-- Opening Marker --
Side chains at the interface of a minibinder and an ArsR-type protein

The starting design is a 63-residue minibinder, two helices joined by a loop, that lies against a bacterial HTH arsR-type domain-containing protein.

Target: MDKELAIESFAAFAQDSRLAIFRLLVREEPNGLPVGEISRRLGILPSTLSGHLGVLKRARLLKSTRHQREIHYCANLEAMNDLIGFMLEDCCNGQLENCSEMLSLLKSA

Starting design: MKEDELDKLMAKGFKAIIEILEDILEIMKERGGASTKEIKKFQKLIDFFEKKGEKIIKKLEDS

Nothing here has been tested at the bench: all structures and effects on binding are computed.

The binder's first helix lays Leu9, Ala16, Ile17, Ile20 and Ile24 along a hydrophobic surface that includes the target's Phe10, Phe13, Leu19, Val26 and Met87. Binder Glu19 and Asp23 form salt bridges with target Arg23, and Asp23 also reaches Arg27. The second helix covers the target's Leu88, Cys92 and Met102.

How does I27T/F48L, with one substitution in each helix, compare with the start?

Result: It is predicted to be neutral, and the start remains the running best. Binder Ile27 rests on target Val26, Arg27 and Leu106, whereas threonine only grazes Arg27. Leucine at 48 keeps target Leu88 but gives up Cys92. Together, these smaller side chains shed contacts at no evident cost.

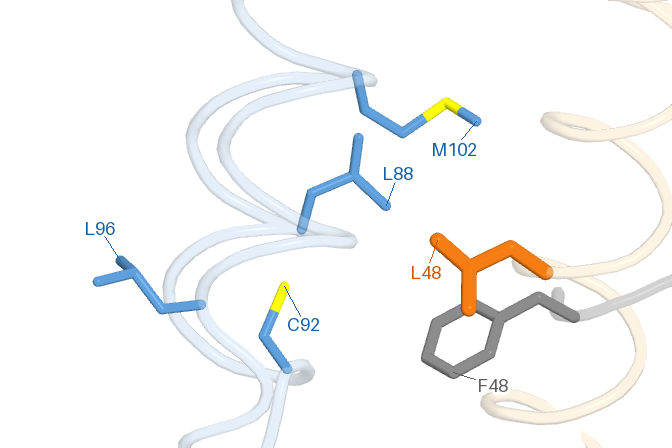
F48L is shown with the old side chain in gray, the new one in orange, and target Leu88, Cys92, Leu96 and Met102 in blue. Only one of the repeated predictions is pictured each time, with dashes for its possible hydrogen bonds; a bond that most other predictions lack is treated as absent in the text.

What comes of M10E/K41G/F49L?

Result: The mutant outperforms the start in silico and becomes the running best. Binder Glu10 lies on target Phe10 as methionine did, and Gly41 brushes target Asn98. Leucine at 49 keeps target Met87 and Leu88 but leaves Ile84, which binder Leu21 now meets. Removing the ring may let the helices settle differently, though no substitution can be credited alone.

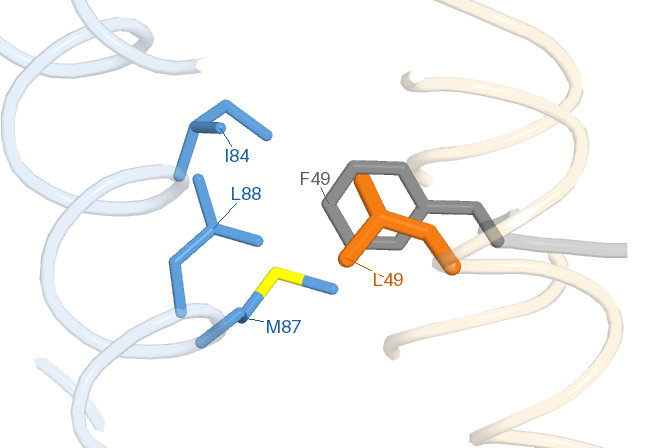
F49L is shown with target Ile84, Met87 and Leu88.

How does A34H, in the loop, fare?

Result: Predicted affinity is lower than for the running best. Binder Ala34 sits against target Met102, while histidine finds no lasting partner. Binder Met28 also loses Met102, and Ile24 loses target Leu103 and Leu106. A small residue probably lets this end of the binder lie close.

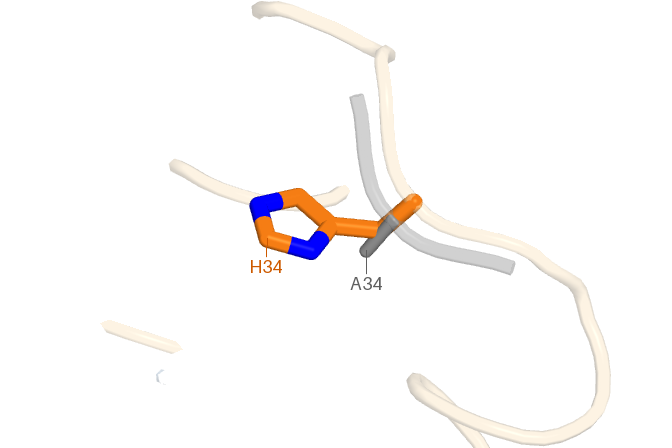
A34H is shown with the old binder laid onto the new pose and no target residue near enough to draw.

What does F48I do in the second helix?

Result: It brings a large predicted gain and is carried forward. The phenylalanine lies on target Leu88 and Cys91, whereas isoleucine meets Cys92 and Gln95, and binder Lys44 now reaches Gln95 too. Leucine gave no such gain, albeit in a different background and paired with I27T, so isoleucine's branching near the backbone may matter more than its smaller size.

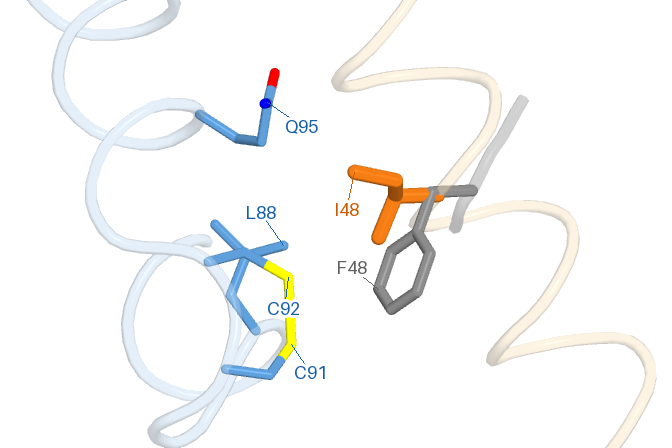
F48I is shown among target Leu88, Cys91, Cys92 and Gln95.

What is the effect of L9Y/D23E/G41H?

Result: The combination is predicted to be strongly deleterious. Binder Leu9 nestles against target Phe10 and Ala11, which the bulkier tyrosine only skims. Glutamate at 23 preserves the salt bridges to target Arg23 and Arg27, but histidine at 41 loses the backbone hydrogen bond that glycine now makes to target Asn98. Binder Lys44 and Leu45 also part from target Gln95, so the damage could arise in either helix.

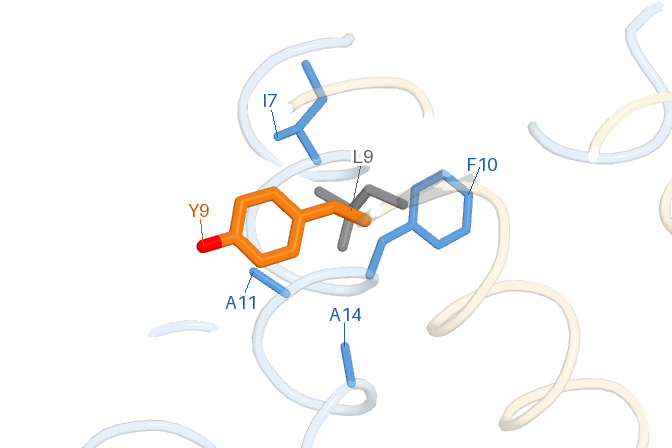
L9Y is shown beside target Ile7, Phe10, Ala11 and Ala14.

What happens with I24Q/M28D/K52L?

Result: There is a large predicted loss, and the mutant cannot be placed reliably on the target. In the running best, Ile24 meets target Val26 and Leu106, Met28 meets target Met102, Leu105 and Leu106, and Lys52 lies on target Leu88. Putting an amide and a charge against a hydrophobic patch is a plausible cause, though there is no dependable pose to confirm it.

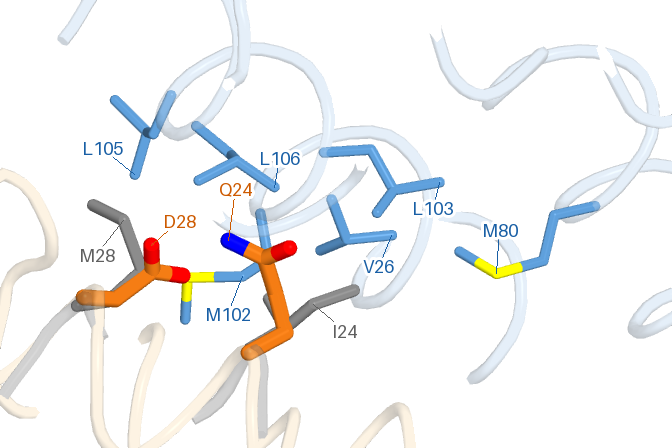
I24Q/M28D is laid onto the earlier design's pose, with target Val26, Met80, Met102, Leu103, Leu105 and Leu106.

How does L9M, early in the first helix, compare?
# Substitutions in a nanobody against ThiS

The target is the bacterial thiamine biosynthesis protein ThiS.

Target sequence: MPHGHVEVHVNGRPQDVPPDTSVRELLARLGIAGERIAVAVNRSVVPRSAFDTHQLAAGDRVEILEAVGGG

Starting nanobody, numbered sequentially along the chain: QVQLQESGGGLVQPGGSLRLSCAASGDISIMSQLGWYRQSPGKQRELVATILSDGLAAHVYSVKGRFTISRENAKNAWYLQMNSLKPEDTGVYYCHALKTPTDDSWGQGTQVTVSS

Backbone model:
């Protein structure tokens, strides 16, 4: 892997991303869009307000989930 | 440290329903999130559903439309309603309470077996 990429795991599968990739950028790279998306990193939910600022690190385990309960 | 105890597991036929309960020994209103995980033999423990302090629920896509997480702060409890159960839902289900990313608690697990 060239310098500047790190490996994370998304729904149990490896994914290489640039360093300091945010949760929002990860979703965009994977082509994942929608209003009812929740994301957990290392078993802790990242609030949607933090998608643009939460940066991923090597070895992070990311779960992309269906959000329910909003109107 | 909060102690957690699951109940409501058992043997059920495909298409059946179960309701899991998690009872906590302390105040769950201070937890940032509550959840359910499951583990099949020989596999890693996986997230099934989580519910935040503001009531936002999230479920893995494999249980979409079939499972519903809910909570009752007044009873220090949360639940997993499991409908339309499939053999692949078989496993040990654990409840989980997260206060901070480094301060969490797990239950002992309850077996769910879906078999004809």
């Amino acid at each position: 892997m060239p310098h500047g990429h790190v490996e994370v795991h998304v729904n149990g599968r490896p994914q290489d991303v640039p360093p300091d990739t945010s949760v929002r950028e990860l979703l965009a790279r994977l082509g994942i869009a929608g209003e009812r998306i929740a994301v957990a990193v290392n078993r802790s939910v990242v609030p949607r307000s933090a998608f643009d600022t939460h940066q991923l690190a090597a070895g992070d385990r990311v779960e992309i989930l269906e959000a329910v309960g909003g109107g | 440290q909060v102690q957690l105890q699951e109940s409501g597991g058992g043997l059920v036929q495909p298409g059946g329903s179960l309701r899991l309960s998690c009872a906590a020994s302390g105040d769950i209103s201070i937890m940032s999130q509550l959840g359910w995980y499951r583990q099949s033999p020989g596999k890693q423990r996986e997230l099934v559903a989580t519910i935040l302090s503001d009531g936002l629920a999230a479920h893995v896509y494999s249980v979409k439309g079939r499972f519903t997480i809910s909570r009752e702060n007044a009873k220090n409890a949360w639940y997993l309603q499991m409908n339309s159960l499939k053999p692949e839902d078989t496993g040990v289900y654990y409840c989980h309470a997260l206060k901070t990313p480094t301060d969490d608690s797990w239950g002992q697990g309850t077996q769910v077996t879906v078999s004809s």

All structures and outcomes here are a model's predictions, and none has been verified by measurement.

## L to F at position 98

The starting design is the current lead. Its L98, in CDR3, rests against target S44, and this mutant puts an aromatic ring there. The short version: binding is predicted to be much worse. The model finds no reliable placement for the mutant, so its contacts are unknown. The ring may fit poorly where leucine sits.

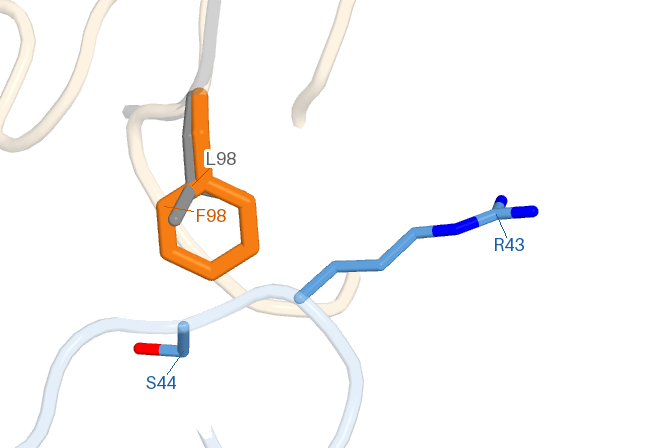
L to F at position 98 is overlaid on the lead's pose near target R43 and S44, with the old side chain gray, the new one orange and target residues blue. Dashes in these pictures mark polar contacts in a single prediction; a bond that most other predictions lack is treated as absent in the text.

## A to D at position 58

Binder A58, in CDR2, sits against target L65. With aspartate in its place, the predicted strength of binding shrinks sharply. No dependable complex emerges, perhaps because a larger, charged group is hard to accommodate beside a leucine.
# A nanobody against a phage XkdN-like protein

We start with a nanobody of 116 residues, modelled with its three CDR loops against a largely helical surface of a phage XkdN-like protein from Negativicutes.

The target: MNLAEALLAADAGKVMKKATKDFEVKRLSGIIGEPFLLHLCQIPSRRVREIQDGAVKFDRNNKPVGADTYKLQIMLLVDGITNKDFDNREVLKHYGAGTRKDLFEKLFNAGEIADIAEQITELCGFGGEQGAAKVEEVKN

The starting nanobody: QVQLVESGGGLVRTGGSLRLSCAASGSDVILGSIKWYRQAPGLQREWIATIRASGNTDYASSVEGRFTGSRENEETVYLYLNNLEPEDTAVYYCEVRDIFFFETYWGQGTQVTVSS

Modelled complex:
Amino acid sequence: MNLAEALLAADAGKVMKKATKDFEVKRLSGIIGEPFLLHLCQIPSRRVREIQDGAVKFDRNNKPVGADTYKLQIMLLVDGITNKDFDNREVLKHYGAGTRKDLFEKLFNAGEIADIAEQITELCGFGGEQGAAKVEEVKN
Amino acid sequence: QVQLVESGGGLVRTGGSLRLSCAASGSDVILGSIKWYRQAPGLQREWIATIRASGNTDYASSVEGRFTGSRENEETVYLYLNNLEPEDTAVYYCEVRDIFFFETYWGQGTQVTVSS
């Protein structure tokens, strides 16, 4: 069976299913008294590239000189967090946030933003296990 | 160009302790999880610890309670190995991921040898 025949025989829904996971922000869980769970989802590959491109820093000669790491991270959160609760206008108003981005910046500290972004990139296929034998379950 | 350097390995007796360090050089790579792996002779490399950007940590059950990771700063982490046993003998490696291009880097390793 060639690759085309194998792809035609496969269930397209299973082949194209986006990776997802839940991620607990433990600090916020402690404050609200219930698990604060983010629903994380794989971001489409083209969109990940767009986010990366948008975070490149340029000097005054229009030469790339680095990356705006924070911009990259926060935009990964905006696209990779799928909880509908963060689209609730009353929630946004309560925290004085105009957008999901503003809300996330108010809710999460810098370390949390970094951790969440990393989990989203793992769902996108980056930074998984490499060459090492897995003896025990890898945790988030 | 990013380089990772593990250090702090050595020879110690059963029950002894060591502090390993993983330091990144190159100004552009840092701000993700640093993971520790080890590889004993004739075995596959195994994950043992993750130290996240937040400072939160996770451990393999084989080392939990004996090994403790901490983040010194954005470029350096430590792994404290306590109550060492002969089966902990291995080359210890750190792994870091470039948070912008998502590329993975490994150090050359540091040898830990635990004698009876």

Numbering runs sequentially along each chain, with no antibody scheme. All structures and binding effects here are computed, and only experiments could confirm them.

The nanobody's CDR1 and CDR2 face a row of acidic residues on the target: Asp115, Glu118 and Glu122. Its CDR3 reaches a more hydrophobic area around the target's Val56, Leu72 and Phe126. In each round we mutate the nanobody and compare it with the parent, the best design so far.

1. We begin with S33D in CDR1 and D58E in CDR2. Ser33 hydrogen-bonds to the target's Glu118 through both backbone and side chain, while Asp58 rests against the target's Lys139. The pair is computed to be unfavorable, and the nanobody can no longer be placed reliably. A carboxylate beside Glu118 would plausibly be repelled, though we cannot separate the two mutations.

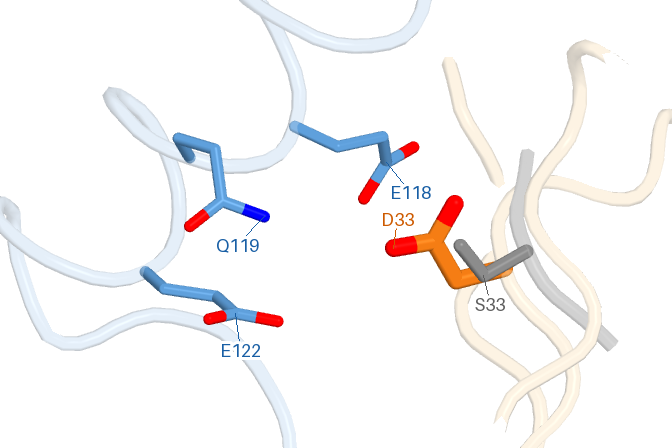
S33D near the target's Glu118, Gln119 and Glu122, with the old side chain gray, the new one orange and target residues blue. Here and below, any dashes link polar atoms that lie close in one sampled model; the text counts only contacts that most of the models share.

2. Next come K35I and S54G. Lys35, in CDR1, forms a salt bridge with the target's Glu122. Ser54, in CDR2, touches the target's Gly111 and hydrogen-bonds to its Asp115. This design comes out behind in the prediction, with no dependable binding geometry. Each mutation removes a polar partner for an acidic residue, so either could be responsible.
-- Closing Marker --
What the task requires:
Taking the lines above, repeat exactly those from the line that contains "L to F at position 98 is" through the line that contains "Binder A58, in", and both of those lines as well. Include nothing else.

Answer to this exercise:
L to F at position 98 is overlaid on the lead's pose near target R43 and S44, with the old side chain gray, the new one orange and target residues blue. Dashes in these pictures mark polar contacts in a single prediction; a bond that most other predictions lack is treated as absent in the text.

## A to D at position 58

Binder A58, in CDR2, sits against target L65. With aspartate in its place, the predicted strength of binding shrinks sharply. No dependable complex emerges, perhaps because a larger, charged group is hard to accommodate beside a leucine.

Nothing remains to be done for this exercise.